### Exercise
Go through the listing below and write out exactly the lines from the one that mentions "Binder Thr55, in" through the one that mentions "## 2. Leu33 to Tyr", minus the pictures.

### Data for this task
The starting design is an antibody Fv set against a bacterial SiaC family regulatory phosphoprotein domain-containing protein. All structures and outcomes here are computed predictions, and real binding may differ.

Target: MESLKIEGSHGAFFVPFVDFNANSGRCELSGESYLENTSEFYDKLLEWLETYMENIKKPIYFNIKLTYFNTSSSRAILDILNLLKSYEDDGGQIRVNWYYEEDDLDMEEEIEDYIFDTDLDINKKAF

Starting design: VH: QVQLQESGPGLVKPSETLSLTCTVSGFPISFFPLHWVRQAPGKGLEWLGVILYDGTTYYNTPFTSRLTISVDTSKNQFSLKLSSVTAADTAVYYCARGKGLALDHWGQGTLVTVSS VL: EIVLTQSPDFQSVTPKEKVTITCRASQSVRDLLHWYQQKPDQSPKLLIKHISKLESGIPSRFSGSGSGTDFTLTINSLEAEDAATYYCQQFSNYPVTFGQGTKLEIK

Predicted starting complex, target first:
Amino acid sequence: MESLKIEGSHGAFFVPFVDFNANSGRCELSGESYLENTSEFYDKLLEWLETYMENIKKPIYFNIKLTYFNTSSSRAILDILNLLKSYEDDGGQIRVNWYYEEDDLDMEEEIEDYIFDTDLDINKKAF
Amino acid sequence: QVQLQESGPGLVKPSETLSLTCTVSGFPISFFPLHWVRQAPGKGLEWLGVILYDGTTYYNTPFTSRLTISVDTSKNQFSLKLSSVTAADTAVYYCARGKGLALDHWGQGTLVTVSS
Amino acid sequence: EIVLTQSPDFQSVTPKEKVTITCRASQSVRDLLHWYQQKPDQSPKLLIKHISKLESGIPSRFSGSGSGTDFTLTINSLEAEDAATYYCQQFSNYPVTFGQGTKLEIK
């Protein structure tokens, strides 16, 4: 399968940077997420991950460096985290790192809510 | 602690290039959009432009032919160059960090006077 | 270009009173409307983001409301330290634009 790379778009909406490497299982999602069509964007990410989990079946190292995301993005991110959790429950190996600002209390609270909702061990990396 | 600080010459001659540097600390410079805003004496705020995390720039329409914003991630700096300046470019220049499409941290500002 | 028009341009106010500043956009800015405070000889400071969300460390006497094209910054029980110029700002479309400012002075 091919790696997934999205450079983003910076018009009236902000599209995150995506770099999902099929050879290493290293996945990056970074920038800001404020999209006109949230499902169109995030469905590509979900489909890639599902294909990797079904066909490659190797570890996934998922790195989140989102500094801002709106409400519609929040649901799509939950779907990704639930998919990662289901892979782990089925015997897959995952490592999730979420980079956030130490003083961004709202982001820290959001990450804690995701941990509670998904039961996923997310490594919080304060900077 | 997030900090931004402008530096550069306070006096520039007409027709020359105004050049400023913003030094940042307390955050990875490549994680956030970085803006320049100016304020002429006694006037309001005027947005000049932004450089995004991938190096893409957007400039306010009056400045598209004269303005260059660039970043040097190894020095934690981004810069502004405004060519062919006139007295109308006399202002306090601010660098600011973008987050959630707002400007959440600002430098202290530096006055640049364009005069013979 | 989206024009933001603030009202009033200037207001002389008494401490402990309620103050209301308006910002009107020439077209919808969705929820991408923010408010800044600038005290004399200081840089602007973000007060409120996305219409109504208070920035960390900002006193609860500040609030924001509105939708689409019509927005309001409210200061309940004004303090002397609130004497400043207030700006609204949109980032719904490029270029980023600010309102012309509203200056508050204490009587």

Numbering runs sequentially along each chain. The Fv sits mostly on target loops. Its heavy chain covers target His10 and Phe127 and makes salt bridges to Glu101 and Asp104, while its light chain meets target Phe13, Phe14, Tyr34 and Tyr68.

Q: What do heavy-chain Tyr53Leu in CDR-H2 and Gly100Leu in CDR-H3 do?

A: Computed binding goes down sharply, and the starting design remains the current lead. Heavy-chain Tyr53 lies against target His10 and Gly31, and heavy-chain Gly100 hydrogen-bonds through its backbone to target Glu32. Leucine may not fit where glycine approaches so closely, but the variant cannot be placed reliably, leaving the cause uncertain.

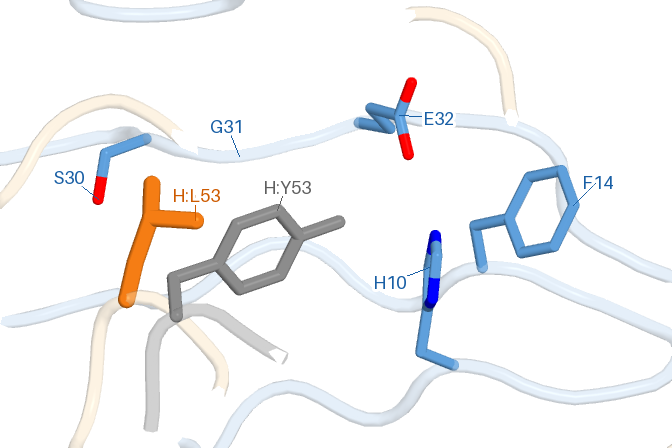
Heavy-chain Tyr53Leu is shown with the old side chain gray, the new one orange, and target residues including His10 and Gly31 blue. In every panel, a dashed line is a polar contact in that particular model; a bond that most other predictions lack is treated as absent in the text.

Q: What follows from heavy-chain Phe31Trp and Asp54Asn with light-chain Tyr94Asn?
* * *
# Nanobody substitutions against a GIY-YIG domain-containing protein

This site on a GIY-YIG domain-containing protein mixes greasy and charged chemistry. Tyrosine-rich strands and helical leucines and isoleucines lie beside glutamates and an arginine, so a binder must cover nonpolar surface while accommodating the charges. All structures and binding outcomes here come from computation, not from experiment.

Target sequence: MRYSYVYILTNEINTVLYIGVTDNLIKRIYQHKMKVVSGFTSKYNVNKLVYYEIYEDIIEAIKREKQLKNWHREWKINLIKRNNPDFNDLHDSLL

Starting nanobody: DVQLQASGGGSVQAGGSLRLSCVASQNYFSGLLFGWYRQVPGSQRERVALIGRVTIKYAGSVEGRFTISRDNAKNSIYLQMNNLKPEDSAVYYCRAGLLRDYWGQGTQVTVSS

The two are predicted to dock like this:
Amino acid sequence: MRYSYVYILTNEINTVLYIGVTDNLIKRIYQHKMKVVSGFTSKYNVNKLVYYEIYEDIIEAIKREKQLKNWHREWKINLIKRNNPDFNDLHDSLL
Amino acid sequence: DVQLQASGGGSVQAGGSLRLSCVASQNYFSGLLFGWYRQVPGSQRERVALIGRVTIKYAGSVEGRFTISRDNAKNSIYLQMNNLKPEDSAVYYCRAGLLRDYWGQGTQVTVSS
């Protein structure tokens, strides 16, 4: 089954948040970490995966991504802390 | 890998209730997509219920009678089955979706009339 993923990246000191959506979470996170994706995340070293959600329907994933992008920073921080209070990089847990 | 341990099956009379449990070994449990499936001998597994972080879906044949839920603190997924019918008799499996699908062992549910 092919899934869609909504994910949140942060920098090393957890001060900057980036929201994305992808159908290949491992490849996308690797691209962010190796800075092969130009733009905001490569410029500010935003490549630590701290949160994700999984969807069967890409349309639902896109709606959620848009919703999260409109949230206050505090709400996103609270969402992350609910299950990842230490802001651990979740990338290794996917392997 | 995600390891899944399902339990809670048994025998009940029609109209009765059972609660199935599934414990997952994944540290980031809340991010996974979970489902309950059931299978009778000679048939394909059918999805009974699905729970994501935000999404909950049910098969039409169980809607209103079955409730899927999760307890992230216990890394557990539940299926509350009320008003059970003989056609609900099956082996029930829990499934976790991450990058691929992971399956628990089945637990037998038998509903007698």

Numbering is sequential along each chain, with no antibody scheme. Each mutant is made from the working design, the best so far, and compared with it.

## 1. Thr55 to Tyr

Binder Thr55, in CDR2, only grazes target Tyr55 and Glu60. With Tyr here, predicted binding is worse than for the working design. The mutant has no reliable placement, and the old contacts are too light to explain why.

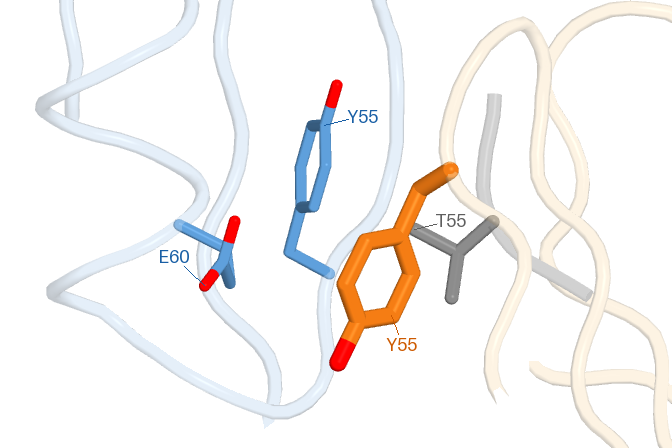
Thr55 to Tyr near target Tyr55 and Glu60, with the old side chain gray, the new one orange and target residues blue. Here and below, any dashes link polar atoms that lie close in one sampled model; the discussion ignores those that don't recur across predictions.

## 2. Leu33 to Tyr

### Your solution
Binder Thr55, in CDR2, only grazes target Tyr55 and Glu60. With Tyr here, predicted binding is worse than for the working design. The mutant has no reliable placement, and the old contacts are too light to explain why.

Thr55 to Tyr near target Tyr55 and Glu60, with the old side chain gray, the new one orange and target residues blue. Here and below, any dashes link polar atoms that lie close in one sampled model; the discussion ignores those that don't recur across predictions.

## 2. Leu33 to Tyr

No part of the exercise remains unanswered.